The ultimate objectives are:
(i) Securing of maximum yields per unit of water or per unit of land as the case may be, depending on the availability of water, soil and climatological factor in a basin;
(ii) Enabling the farmer not only to secure maximum production, but also to get the maximum economic benefit by proper and timely disposal of his produce through adequate facilities like communications, markets and processing industries.
8
. Causes of Inadequate Utilization of Irrigation Potential:
The gross non-utilization and under-utilization of water has been due to a number of causes such as:
(a) Delay in the construction of link canals and field channels, which has prevented the peasants to take water to their fields as soon as it became available.
(b) There is no certainty about the utilization of the irrigation potential by the farmers. Whenever there is a good rainfall, cultivators hardly use any irrigation water. But in years of scanty rainfall, all the cultivators rush to utilize irrigation water causing further scarcity. This leads to uneven distribution of water in field adversely affecting the productivity of crops.
This system has three main disadvantages:
(i) Loss to the state revenues in the years of non-utilization of irrigation water;
(ii) Adverse effects on agricultural productivity; and
(iii) Financial loss to peasantry as they have to pay 3 to 4 times more, than the normal irrigation rates in years of scanty rains.
(c) Unwillingness of the farmers to share financial burden of irrigation facilities such as water cess and improvement taxes.
(d) A lag in agricultural efforts either because of the inadequacy of investigational data or hurried planning of the project or through persistent political or socio-economic influences.
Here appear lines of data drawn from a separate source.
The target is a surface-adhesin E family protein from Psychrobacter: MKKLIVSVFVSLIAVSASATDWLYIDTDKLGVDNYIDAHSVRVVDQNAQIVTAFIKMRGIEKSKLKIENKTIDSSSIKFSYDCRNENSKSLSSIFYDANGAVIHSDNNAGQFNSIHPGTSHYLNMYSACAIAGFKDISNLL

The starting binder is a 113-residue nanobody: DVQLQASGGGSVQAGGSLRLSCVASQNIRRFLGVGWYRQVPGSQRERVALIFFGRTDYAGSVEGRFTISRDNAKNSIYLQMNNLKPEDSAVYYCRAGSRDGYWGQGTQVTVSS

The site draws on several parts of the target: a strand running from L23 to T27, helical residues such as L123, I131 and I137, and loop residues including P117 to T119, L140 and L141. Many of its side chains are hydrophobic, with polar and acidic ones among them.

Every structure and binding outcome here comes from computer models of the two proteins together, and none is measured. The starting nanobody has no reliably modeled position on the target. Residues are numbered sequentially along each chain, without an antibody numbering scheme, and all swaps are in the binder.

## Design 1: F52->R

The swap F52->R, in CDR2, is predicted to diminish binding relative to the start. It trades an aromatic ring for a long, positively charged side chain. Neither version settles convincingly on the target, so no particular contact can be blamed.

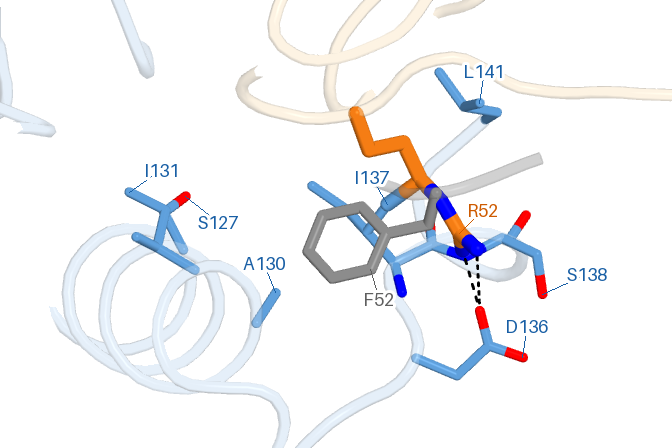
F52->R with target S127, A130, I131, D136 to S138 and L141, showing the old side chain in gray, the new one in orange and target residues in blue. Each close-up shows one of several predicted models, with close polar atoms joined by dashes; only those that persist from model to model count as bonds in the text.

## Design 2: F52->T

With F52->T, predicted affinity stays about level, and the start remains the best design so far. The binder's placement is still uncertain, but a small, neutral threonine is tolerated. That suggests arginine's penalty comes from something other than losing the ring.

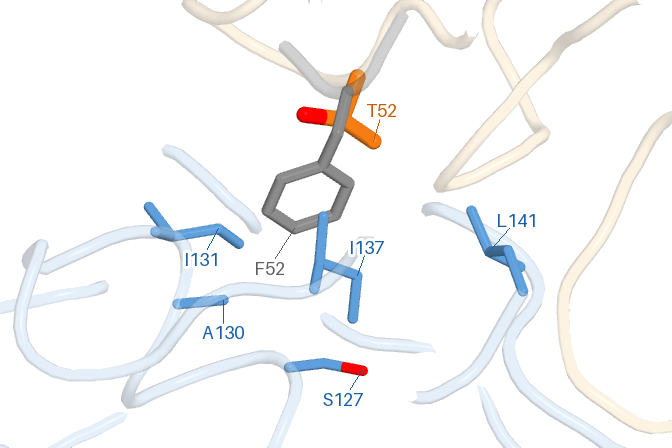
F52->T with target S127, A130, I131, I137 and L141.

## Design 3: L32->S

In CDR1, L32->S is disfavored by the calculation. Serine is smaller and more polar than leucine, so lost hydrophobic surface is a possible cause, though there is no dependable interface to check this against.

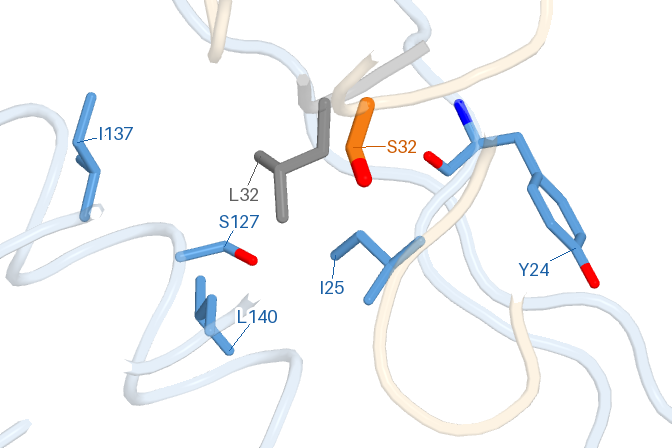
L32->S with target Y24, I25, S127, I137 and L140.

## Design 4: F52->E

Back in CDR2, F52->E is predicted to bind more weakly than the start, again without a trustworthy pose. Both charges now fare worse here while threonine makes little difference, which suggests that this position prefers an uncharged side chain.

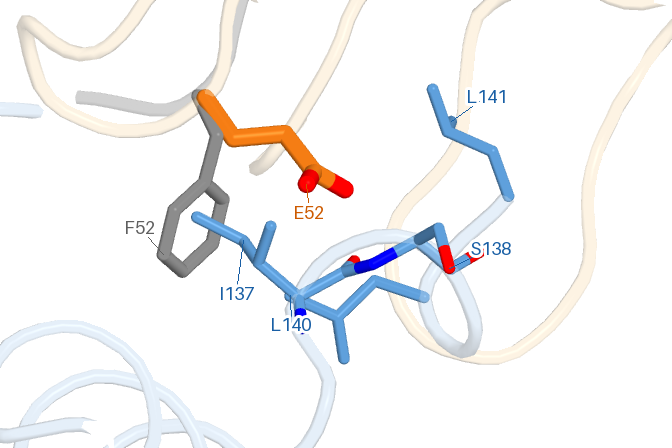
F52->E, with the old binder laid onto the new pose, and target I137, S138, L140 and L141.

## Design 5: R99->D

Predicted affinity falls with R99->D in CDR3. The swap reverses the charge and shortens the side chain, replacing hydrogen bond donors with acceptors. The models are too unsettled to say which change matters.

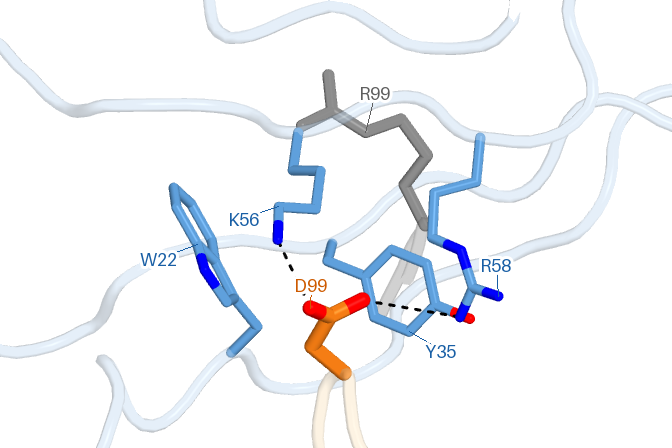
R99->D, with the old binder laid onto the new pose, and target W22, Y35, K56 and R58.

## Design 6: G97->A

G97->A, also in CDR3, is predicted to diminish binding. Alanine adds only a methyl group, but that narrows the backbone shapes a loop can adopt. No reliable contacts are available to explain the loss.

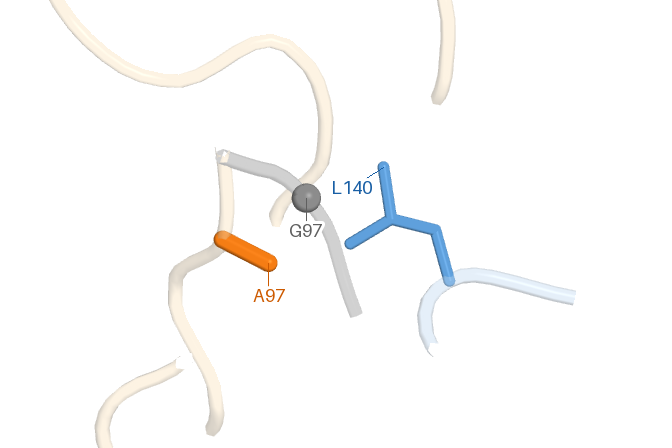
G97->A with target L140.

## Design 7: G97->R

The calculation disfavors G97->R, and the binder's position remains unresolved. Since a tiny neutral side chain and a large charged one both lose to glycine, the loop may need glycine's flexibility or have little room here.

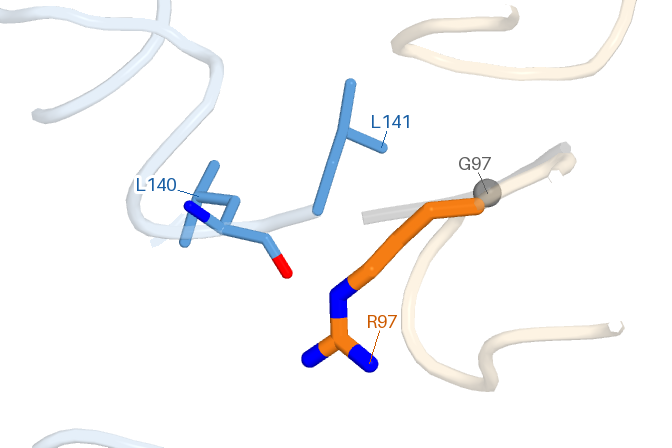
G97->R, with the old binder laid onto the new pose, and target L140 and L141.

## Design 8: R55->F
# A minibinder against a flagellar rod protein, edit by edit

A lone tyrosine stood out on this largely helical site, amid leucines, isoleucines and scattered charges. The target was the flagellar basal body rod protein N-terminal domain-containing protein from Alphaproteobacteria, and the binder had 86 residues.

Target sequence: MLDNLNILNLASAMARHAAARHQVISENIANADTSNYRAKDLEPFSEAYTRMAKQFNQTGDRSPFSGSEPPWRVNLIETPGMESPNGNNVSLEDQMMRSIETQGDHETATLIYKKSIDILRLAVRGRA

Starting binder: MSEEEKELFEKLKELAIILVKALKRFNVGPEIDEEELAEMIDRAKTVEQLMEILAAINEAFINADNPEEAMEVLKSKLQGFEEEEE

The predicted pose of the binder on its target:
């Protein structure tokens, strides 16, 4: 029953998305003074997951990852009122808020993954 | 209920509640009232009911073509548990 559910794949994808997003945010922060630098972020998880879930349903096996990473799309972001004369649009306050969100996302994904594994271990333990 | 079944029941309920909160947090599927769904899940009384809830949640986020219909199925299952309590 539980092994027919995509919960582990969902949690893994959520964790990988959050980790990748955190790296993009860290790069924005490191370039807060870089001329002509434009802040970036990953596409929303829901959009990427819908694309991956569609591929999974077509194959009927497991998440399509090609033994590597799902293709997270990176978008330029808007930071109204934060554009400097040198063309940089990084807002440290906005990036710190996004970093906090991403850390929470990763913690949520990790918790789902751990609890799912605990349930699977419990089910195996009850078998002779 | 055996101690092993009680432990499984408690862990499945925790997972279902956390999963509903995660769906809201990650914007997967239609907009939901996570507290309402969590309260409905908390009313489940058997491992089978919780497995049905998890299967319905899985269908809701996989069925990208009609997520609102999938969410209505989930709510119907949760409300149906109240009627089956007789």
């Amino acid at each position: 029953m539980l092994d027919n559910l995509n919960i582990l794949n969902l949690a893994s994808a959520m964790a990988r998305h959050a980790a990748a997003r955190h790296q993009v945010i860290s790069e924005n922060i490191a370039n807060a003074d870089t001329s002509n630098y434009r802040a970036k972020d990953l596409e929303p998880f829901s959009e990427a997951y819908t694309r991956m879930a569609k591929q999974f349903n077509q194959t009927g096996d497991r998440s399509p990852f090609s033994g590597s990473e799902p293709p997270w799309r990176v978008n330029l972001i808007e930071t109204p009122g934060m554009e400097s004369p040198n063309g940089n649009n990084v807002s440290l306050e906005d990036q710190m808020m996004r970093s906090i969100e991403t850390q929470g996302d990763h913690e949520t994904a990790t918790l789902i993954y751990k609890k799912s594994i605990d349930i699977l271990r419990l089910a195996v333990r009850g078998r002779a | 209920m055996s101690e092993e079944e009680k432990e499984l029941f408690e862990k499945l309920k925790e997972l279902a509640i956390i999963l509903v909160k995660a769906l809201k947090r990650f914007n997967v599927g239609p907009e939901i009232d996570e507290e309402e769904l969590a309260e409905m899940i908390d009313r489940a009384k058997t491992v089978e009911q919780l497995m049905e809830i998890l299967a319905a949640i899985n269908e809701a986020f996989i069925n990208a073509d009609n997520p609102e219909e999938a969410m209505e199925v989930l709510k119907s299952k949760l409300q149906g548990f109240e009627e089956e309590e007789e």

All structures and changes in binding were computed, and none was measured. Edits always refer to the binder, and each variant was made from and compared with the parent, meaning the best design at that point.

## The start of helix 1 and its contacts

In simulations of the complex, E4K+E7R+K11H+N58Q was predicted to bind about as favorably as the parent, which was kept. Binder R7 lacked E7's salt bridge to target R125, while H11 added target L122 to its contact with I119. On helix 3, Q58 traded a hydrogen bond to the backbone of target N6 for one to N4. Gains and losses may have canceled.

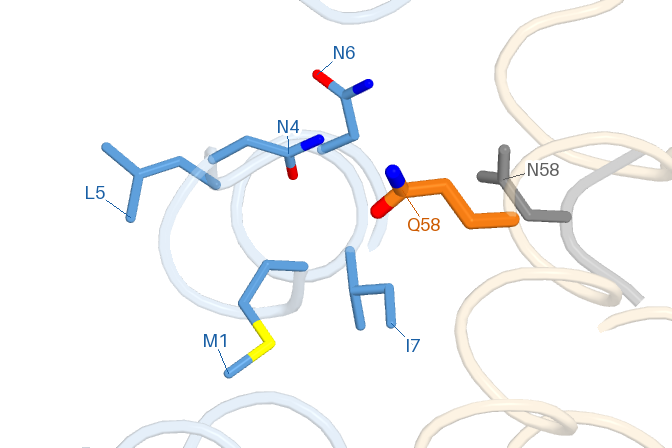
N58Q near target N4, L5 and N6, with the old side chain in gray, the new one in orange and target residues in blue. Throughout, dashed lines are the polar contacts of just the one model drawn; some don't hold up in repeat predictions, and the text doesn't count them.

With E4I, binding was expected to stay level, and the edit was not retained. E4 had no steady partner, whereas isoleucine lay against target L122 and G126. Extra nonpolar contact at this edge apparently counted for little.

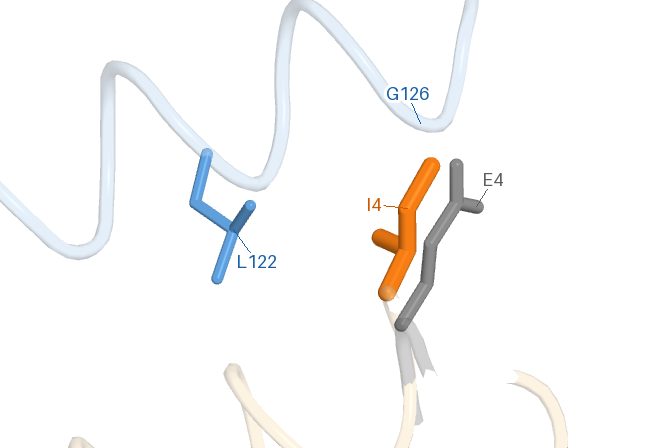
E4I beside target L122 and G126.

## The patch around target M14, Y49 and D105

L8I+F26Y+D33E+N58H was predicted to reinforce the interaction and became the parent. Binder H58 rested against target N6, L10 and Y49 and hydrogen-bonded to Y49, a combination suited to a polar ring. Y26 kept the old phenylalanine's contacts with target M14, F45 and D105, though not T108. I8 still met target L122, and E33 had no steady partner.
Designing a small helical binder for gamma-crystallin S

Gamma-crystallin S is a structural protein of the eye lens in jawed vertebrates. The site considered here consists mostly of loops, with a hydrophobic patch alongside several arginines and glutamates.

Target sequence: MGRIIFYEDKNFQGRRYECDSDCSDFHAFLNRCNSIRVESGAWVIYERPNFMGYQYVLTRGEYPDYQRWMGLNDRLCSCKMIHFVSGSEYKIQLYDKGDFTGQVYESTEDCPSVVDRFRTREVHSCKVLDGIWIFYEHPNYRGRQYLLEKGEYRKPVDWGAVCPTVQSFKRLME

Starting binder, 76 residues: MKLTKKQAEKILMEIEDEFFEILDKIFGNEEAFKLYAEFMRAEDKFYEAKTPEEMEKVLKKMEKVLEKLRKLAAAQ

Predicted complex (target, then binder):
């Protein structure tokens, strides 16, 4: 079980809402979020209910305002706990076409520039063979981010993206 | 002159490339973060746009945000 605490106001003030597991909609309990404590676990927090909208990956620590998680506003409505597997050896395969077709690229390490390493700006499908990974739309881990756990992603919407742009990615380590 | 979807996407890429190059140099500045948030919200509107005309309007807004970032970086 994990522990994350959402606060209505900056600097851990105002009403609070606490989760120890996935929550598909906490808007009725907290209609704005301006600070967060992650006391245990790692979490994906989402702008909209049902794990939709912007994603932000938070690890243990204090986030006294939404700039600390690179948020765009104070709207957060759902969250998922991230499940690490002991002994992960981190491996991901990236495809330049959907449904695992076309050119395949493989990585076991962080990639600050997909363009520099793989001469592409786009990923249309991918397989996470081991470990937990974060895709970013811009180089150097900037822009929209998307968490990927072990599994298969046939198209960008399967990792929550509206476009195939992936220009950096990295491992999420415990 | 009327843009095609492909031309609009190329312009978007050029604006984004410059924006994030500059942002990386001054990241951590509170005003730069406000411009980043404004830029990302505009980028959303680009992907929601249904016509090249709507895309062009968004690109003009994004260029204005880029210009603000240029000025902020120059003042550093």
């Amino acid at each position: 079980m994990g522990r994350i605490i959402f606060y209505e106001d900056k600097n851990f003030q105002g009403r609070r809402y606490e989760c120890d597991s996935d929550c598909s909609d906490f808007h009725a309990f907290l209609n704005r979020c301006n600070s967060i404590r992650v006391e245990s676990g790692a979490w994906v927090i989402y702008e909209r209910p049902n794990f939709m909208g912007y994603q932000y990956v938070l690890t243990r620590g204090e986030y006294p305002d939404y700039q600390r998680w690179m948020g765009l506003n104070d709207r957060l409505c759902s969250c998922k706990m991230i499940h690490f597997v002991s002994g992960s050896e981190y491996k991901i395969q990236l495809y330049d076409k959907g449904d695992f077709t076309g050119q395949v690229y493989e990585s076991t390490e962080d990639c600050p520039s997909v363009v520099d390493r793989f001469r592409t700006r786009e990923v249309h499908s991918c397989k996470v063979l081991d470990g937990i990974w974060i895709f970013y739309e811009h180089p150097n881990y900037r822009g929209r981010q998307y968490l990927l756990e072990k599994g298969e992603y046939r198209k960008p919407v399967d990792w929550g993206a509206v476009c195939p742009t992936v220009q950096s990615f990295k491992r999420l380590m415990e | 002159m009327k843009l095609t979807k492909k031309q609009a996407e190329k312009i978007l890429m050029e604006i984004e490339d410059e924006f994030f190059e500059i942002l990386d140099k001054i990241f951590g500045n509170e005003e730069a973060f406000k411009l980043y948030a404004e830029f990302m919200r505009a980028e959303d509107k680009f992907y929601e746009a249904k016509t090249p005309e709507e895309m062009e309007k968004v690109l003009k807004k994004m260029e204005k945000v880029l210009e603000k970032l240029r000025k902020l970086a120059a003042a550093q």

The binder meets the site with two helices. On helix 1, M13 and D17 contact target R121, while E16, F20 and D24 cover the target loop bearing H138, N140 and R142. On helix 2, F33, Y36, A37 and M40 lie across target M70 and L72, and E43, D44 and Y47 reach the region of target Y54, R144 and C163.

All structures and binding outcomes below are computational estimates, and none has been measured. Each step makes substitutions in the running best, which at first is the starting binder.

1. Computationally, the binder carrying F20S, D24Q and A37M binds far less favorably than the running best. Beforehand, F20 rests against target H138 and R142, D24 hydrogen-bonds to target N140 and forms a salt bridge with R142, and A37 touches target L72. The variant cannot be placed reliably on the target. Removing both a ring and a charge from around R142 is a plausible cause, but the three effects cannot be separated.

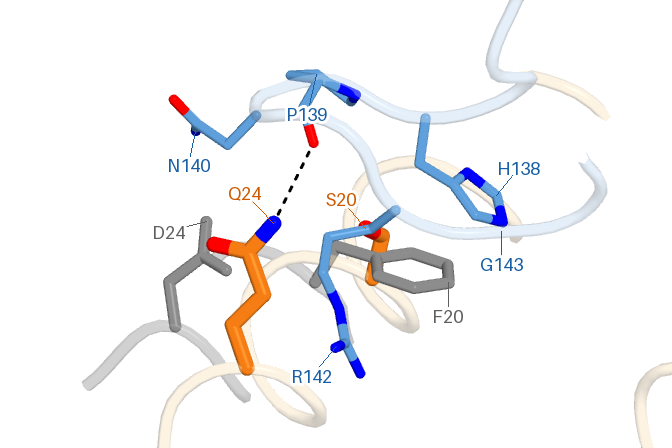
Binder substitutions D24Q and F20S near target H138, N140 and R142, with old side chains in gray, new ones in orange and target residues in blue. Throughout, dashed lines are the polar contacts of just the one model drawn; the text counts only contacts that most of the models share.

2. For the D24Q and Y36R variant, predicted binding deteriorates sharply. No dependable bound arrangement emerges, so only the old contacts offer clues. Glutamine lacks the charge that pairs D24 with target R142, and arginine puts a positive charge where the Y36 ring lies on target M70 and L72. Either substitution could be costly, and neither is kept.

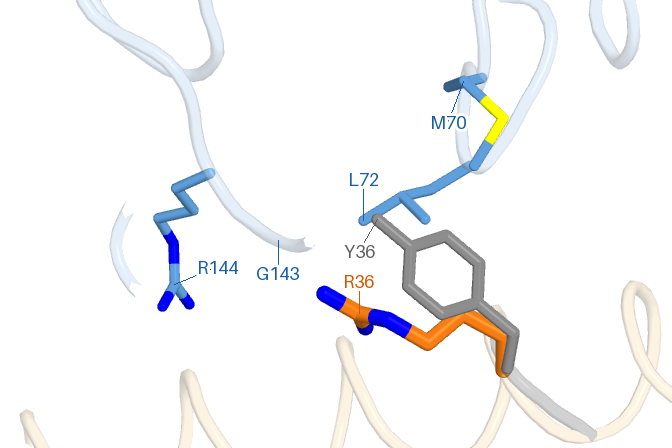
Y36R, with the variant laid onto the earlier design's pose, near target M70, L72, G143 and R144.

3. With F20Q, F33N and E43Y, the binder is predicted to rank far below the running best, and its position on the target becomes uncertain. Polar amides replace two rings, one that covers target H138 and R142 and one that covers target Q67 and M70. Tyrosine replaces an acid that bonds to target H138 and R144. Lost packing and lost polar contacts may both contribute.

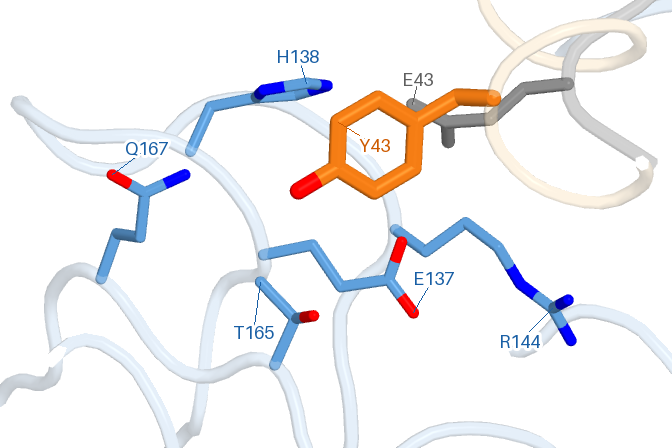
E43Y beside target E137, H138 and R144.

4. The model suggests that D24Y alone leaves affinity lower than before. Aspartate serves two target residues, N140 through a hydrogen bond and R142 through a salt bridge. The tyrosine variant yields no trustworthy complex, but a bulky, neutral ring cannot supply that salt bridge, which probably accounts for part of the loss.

(e) Higher rent of the irrigated land—often 50 to 60 per cent of the gross produce or even more—virtually takes away the incentive effect from the producer in deriving the benefit of higher productivity.
(f) In surface irrigation, using distribution system consisting of main canals, branch canals, field channels, etc. It has been estimated that 40 to 45 per cent of the water entering the distributing system is being lost into earth by percolation before reaching the field; and half of the water given to the fields is lost before it gets to the roots of the plant. An assessment on the Ganga Canal indicates that losses occur upto 15 per cent in the main canal 7 per cent in the distributaries and 22 per cent in village water courses,
(g) In some areas the farmers are used only to rain-fed crops with the result that newly created irrigation potential is not being fully utilised.
(h) Medium and minor irrigation projects have not been able to show the desired results due to the inadequacy of steel and cement and many of the tubewells have been reported to be working below capacity or not working properly, due to want of electricity or fuel-oil for working the pumps.
(i) Lack of advance planning in the distribution of improved seeds, fertilizers and other inputs.
(j) Lack of coordination between States’ Irrigation, Agriculture Planning and Development Department, due to which the farmers, who are willing to utilise irrigation water, do not receive takavi loans for the purchase of pumps, oil engines, rahats, lifts and other accessories and financing for preparing land for irrigation well in time.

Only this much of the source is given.